### Task statement
Transcribe only the lines from the one containing "L57I beside target" through the final line of the entries below, exactly, and exclude the pictures.

(Stored dataset items)
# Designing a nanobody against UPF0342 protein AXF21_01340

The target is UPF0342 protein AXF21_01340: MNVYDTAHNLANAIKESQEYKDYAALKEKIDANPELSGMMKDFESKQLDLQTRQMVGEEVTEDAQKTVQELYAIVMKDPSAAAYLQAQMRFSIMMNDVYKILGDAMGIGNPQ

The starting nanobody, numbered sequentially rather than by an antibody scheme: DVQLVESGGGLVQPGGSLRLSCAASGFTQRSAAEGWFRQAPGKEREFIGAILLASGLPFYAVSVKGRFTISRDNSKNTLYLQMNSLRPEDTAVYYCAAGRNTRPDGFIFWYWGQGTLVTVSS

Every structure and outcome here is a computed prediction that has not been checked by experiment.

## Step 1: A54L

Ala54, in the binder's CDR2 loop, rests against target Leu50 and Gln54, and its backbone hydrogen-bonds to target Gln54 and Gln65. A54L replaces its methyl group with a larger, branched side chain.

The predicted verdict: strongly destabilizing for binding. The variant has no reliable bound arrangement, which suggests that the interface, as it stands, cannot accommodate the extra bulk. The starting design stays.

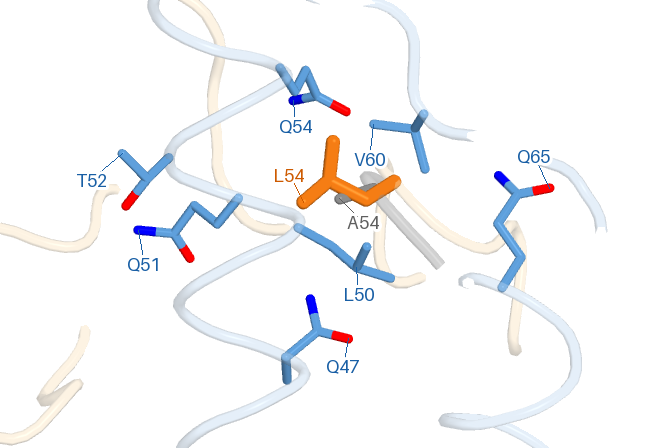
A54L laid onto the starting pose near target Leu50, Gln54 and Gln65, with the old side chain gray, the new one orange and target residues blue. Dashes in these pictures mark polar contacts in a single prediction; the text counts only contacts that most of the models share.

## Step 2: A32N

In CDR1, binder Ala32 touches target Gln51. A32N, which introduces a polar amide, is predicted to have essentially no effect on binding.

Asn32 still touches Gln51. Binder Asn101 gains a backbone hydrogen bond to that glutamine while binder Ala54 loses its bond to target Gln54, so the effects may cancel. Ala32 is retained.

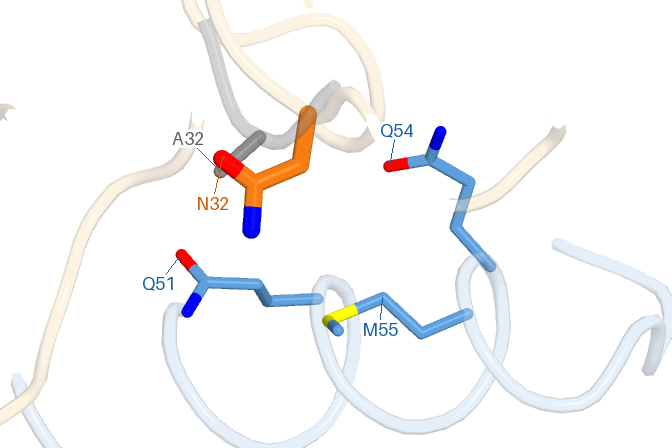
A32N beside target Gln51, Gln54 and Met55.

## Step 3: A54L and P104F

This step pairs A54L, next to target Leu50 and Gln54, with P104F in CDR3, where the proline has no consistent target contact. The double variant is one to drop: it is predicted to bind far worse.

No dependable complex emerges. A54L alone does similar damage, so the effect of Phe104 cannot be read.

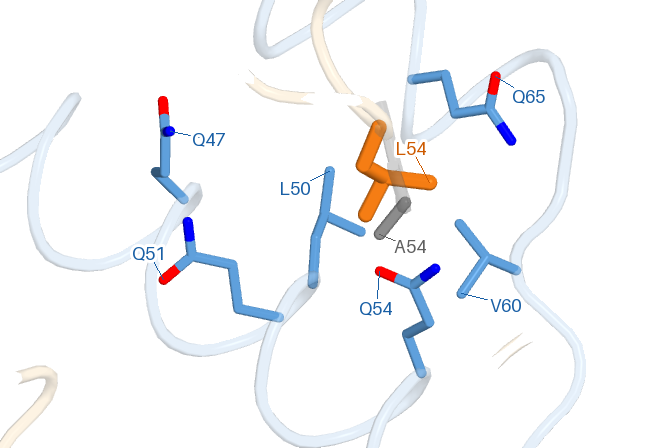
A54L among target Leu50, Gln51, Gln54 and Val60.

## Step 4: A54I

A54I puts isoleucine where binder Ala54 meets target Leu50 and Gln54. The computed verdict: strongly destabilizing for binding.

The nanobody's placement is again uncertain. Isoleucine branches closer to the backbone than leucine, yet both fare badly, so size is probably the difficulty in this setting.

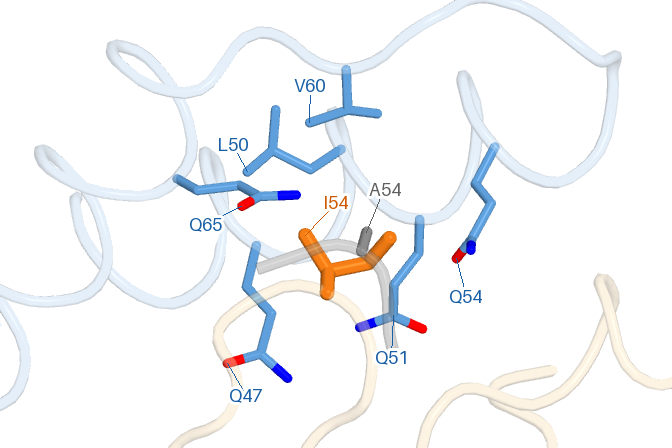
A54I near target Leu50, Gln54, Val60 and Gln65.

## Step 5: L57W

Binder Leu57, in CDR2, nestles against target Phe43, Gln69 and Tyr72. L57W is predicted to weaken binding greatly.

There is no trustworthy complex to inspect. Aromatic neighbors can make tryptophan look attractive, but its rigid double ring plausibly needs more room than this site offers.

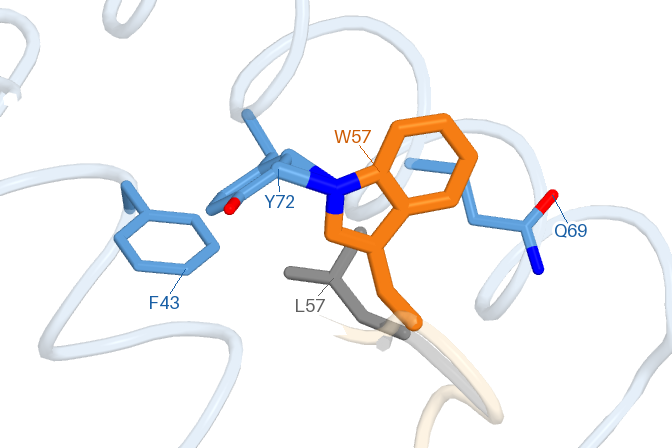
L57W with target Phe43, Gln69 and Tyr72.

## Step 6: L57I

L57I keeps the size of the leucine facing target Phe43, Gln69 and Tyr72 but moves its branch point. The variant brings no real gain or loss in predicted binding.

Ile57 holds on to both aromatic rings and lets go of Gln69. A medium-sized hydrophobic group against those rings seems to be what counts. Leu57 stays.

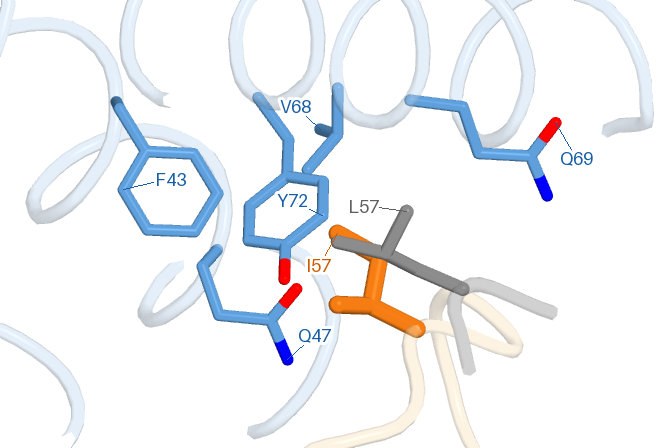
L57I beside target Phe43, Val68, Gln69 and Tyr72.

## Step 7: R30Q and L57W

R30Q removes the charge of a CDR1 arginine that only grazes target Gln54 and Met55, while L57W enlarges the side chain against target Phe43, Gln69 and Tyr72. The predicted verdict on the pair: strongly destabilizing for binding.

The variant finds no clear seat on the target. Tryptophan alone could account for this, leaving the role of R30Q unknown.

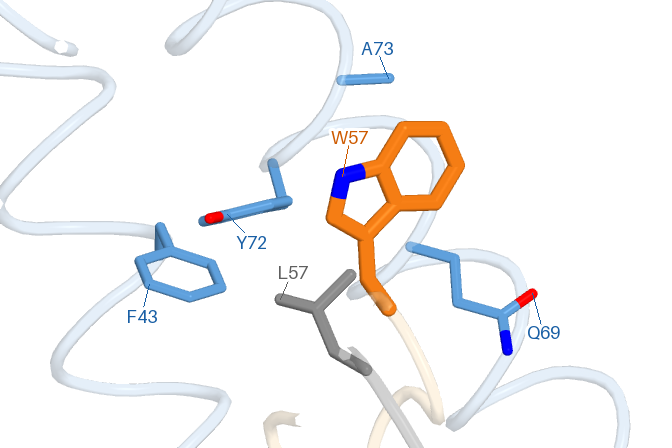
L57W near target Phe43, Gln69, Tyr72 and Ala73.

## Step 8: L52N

### Solution to the exercise
L57I beside target Phe43, Val68, Gln69 and Tyr72.

## Step 7: R30Q and L57W

R30Q removes the charge of a CDR1 arginine that only grazes target Gln54 and Met55, while L57W enlarges the side chain against target Phe43, Gln69 and Tyr72. The predicted verdict on the pair: strongly destabilizing for binding.

The variant finds no clear seat on the target. Tryptophan alone could account for this, leaving the role of R30Q unknown.

L57W near target Phe43, Gln69, Tyr72 and Ala73.

## Step 8: L52N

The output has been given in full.